Information given:
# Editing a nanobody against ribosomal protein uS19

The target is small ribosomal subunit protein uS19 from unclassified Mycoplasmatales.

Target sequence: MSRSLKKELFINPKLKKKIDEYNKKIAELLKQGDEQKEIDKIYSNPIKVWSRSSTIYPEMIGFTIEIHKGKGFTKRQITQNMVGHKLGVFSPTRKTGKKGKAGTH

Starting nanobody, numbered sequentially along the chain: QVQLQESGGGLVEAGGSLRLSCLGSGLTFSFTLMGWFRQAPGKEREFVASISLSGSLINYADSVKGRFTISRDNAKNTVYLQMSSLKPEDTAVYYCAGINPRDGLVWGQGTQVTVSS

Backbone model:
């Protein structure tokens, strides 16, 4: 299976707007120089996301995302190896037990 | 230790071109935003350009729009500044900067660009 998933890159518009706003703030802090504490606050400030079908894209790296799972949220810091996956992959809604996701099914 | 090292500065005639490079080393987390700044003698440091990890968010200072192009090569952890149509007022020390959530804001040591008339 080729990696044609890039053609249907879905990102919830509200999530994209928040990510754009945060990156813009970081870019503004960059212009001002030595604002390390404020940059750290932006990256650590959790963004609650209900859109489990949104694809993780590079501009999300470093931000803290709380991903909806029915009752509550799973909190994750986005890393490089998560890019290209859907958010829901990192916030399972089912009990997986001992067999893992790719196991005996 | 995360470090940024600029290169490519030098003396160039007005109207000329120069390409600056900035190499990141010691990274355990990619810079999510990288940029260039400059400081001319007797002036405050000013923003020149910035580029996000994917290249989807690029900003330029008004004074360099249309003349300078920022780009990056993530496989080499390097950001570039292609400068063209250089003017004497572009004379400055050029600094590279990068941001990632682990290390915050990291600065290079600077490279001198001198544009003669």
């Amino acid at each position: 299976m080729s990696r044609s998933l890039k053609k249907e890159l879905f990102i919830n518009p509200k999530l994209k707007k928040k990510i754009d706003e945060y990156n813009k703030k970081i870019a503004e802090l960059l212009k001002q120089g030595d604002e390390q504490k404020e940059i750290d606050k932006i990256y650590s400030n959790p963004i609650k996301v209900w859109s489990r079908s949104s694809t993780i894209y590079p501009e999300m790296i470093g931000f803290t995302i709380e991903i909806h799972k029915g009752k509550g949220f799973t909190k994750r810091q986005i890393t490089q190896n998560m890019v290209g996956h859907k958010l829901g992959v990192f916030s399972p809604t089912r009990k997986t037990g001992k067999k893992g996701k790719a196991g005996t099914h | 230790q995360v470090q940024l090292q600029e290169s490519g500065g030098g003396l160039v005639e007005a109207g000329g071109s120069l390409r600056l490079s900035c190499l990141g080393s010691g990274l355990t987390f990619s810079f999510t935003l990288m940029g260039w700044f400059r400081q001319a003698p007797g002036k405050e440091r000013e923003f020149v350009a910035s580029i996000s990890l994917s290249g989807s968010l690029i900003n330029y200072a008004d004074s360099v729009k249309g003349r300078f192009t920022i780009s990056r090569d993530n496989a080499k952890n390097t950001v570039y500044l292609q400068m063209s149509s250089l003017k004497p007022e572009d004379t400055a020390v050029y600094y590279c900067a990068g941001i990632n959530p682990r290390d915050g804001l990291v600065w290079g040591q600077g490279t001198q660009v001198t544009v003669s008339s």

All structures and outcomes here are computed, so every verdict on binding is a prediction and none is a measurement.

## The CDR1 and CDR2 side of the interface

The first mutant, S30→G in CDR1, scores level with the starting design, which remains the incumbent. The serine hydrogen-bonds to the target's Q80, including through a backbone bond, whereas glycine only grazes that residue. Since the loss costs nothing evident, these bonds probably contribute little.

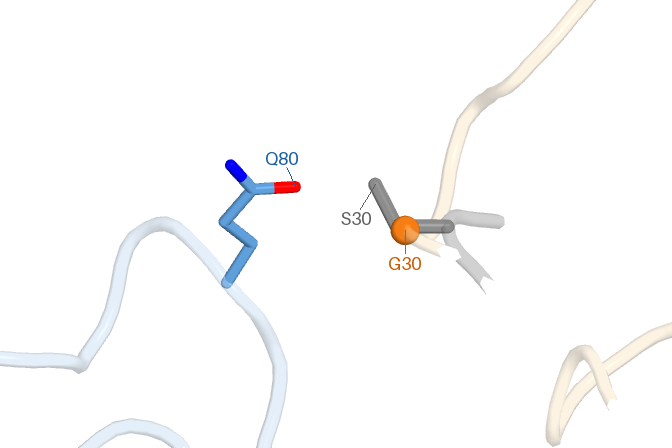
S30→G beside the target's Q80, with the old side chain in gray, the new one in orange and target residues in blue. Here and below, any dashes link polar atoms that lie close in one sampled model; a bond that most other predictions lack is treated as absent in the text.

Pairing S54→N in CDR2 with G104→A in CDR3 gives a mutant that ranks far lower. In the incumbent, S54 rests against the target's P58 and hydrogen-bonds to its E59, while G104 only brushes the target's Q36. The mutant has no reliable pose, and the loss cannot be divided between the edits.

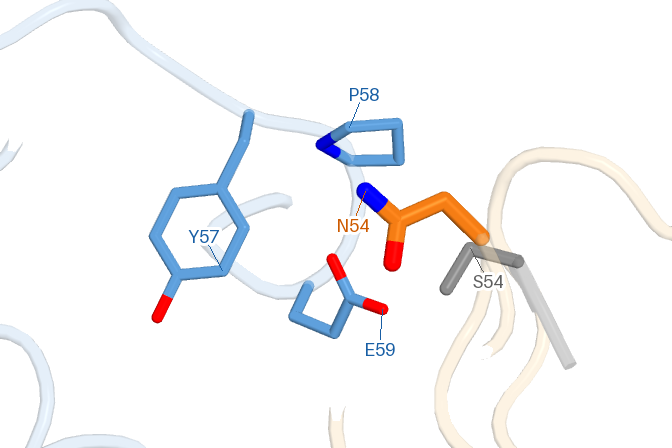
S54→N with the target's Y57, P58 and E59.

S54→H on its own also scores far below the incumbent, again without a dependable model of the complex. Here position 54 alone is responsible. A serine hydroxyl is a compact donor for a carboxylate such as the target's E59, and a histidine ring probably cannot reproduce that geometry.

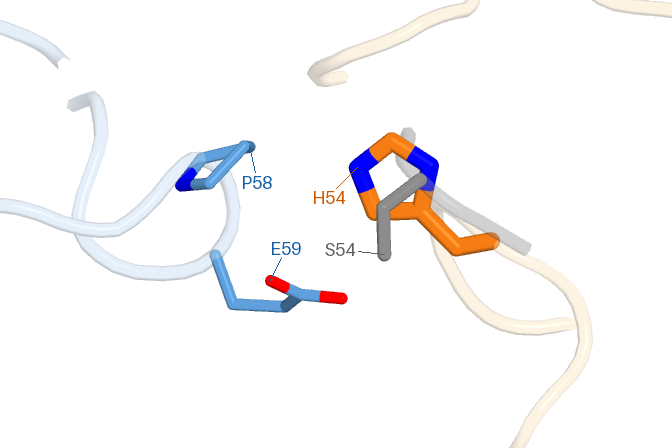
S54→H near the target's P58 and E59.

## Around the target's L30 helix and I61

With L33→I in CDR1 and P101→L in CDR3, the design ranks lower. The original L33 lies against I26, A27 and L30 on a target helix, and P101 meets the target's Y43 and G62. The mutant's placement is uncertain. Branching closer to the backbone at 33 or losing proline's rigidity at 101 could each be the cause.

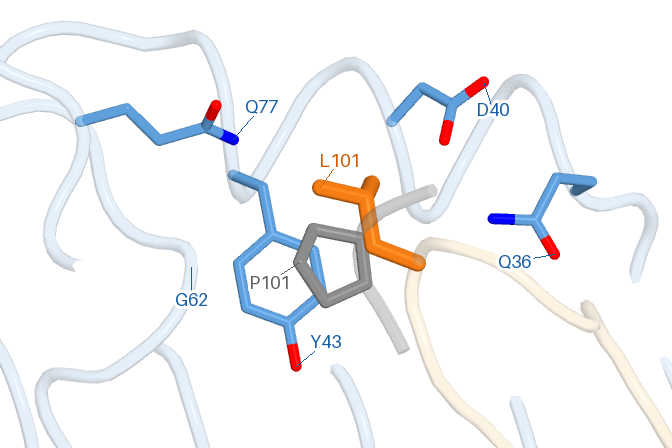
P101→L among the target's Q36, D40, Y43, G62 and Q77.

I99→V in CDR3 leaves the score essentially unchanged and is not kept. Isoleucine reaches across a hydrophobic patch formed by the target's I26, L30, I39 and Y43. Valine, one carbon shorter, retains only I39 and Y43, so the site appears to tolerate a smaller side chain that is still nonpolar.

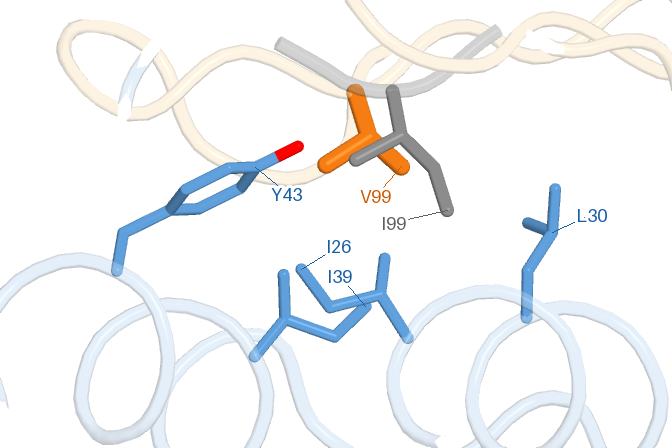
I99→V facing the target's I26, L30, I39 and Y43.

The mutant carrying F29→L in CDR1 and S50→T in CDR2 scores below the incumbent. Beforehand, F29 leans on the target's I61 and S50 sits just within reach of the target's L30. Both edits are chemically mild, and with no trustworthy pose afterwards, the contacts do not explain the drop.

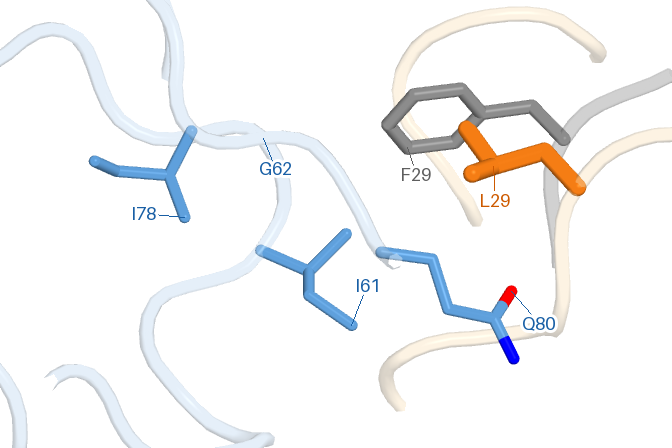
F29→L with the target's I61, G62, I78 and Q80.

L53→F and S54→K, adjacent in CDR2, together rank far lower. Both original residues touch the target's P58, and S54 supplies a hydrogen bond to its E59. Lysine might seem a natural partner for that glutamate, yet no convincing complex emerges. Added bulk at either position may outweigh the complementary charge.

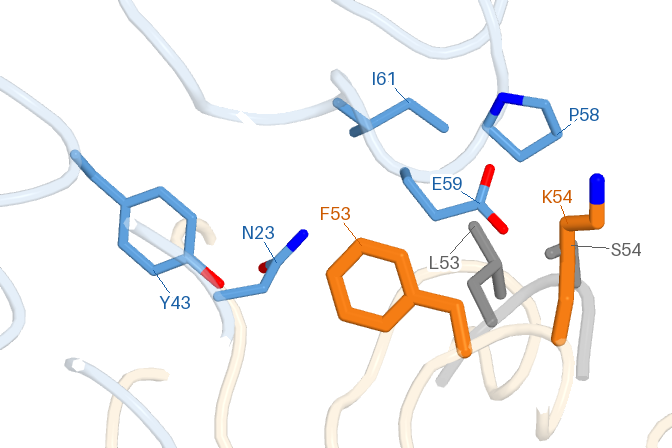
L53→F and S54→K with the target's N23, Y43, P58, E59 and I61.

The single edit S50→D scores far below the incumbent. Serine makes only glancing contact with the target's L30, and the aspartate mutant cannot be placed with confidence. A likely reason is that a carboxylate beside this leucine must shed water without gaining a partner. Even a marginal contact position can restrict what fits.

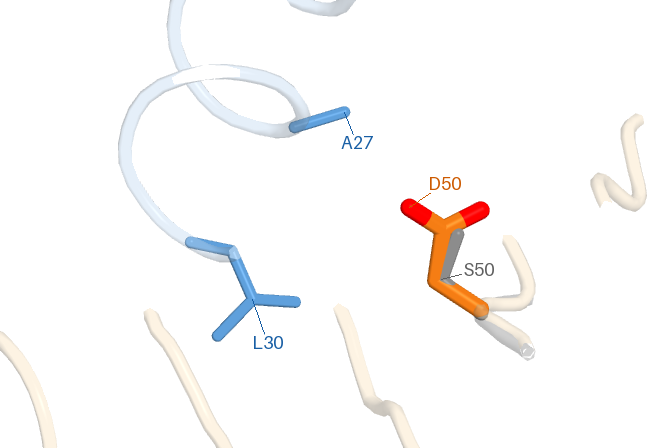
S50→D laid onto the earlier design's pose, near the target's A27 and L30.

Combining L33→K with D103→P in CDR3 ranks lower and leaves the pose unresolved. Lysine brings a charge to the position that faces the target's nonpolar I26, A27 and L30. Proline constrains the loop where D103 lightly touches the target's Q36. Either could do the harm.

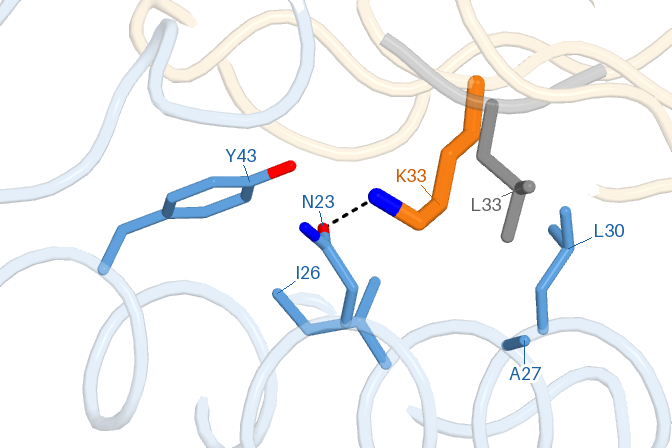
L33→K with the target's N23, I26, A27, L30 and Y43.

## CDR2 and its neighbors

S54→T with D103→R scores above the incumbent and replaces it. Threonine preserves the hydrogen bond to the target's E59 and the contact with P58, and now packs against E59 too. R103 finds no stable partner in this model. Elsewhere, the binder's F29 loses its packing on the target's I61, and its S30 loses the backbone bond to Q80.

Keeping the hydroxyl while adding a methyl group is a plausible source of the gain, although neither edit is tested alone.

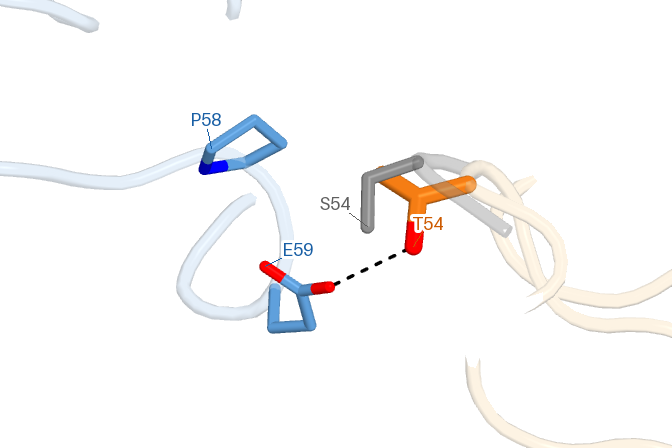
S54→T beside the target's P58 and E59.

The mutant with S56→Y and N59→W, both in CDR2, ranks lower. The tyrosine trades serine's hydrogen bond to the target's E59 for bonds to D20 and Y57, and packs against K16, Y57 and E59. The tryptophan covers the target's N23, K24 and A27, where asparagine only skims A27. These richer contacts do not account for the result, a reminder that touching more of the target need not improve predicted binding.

Your task: Once the pictures are set aside, reproduce the records in full and exactly.

Your solution:
# Editing a nanobody against ribosomal protein uS19

The target is small ribosomal subunit protein uS19 from unclassified Mycoplasmatales.

Target sequence: MSRSLKKELFINPKLKKKIDEYNKKIAELLKQGDEQKEIDKIYSNPIKVWSRSSTIYPEMIGFTIEIHKGKGFTKRQITQNMVGHKLGVFSPTRKTGKKGKAGTH

Starting nanobody, numbered sequentially along the chain: QVQLQESGGGLVEAGGSLRLSCLGSGLTFSFTLMGWFRQAPGKEREFVASISLSGSLINYADSVKGRFTISRDNAKNTVYLQMSSLKPEDTAVYYCAGINPRDGLVWGQGTQVTVSS

Backbone model:
């Protein structure tokens, strides 16, 4: 299976707007120089996301995302190896037990 | 230790071109935003350009729009500044900067660009 998933890159518009706003703030802090504490606050400030079908894209790296799972949220810091996956992959809604996701099914 | 090292500065005639490079080393987390700044003698440091990890968010200072192009090569952890149509007022020390959530804001040591008339 080729990696044609890039053609249907879905990102919830509200999530994209928040990510754009945060990156813009970081870019503004960059212009001002030595604002390390404020940059750290932006990256650590959790963004609650209900859109489990949104694809993780590079501009999300470093931000803290709380991903909806029915009752509550799973909190994750986005890393490089998560890019290209859907958010829901990192916030399972089912009990997986001992067999893992790719196991005996 | 995360470090940024600029290169490519030098003396160039007005109207000329120069390409600056900035190499990141010691990274355990990619810079999510990288940029260039400059400081001319007797002036405050000013923003020149910035580029996000994917290249989807690029900003330029008004004074360099249309003349300078920022780009990056993530496989080499390097950001570039292609400068063209250089003017004497572009004379400055050029600094590279990068941001990632682990290390915050990291600065290079600077490279001198001198544009003669």
């Amino acid at each position: 299976m080729s990696r044609s998933l890039k053609k249907e890159l879905f990102i919830n518009p509200k999530l994209k707007k928040k990510i754009d706003e945060y990156n813009k703030k970081i870019a503004e802090l960059l212009k001002q120089g030595d604002e390390q504490k404020e940059i750290d606050k932006i990256y650590s400030n959790p963004i609650k996301v209900w859109s489990r079908s949104s694809t993780i894209y590079p501009e999300m790296i470093g931000f803290t995302i709380e991903i909806h799972k029915g009752k509550g949220f799973t909190k994750r810091q986005i890393t490089q190896n998560m890019v290209g996956h859907k958010l829901g992959v990192f916030s399972p809604t089912r009990k997986t037990g001992k067999k893992g996701k790719a196991g005996t099914h | 230790q995360v470090q940024l090292q600029e290169s490519g500065g030098g003396l160039v005639e007005a109207g000329g071109s120069l390409r600056l490079s900035c190499l990141g080393s010691g990274l355990t987390f990619s810079f999510t935003l990288m940029g260039w700044f400059r400081q001319a003698p007797g002036k405050e440091r000013e923003f020149v350009a910035s580029i996000s990890l994917s290249g989807s968010l690029i900003n330029y200072a008004d004074s360099v729009k249309g003349r300078f192009t920022i780009s990056r090569d993530n496989a080499k952890n390097t950001v570039y500044l292609q400068m063209s149509s250089l003017k004497p007022e572009d004379t400055a020390v050029y600094y590279c900067a990068g941001i990632n959530p682990r290390d915050g804001l990291v600065w290079g040591q600077g490279t001198q660009v001198t544009v003669s008339s």

All structures and outcomes here are computed, so every verdict on binding is a prediction and none is a measurement.

## The CDR1 and CDR2 side of the interface

The first mutant, S30→G in CDR1, scores level with the starting design, which remains the incumbent. The serine hydrogen-bonds to the target's Q80, including through a backbone bond, whereas glycine only grazes that residue. Since the loss costs nothing evident, these bonds probably contribute little.

S30→G beside the target's Q80, with the old side chain in gray, the new one in orange and target residues in blue. Here and below, any dashes link polar atoms that lie close in one sampled model; a bond that most other predictions lack is treated as absent in the text.

Pairing S54→N in CDR2 with G104→A in CDR3 gives a mutant that ranks far lower. In the incumbent, S54 rests against the target's P58 and hydrogen-bonds to its E59, while G104 only brushes the target's Q36. The mutant has no reliable pose, and the loss cannot be divided between the edits.

S54→N with the target's Y57, P58 and E59.

S54→H on its own also scores far below the incumbent, again without a dependable model of the complex. Here position 54 alone is responsible. A serine hydroxyl is a compact donor for a carboxylate such as the target's E59, and a histidine ring probably cannot reproduce that geometry.

S54→H near the target's P58 and E59.

## Around the target's L30 helix and I61

With L33→I in CDR1 and P101→L in CDR3, the design ranks lower. The original L33 lies against I26, A27 and L30 on a target helix, and P101 meets the target's Y43 and G62. The mutant's placement is uncertain. Branching closer to the backbone at 33 or losing proline's rigidity at 101 could each be the cause.

P101→L among the target's Q36, D40, Y43, G62 and Q77.

I99→V in CDR3 leaves the score essentially unchanged and is not kept. Isoleucine reaches across a hydrophobic patch formed by the target's I26, L30, I39 and Y43. Valine, one carbon shorter, retains only I39 and Y43, so the site appears to tolerate a smaller side chain that is still nonpolar.

I99→V facing the target's I26, L30, I39 and Y43.

The mutant carrying F29→L in CDR1 and S50→T in CDR2 scores below the incumbent. Beforehand, F29 leans on the target's I61 and S50 sits just within reach of the target's L30. Both edits are chemically mild, and with no trustworthy pose afterwards, the contacts do not explain the drop.

F29→L with the target's I61, G62, I78 and Q80.

L53→F and S54→K, adjacent in CDR2, together rank far lower. Both original residues touch the target's P58, and S54 supplies a hydrogen bond to its E59. Lysine might seem a natural partner for that glutamate, yet no convincing complex emerges. Added bulk at either position may outweigh the complementary charge.

L53→F and S54→K with the target's N23, Y43, P58, E59 and I61.

The single edit S50→D scores far below the incumbent. Serine makes only glancing contact with the target's L30, and the aspartate mutant cannot be placed with confidence. A likely reason is that a carboxylate beside this leucine must shed water without gaining a partner. Even a marginal contact position can restrict what fits.

S50→D laid onto the earlier design's pose, near the target's A27 and L30.

Combining L33→K with D103→P in CDR3 ranks lower and leaves the pose unresolved. Lysine brings a charge to the position that faces the target's nonpolar I26, A27 and L30. Proline constrains the loop where D103 lightly touches the target's Q36. Either could do the harm.

L33→K with the target's N23, I26, A27, L30 and Y43.

## CDR2 and its neighbors

S54→T with D103→R scores above the incumbent and replaces it. Threonine preserves the hydrogen bond to the target's E59 and the contact with P58, and now packs against E59 too. R103 finds no stable partner in this model. Elsewhere, the binder's F29 loses its packing on the target's I61, and its S30 loses the backbone bond to Q80.

Keeping the hydroxyl while adding a methyl group is a plausible source of the gain, although neither edit is tested alone.

S54→T beside the target's P58 and E59.

The mutant with S56→Y and N59→W, both in CDR2, ranks lower. The tyrosine trades serine's hydrogen bond to the target's E59 for bonds to D20 and Y57, and packs against K16, Y57 and E59. The tryptophan covers the target's N23, K24 and A27, where asparagine only skims A27. These richer contacts do not account for the result, a reminder that touching more of the target need not improve predicted binding.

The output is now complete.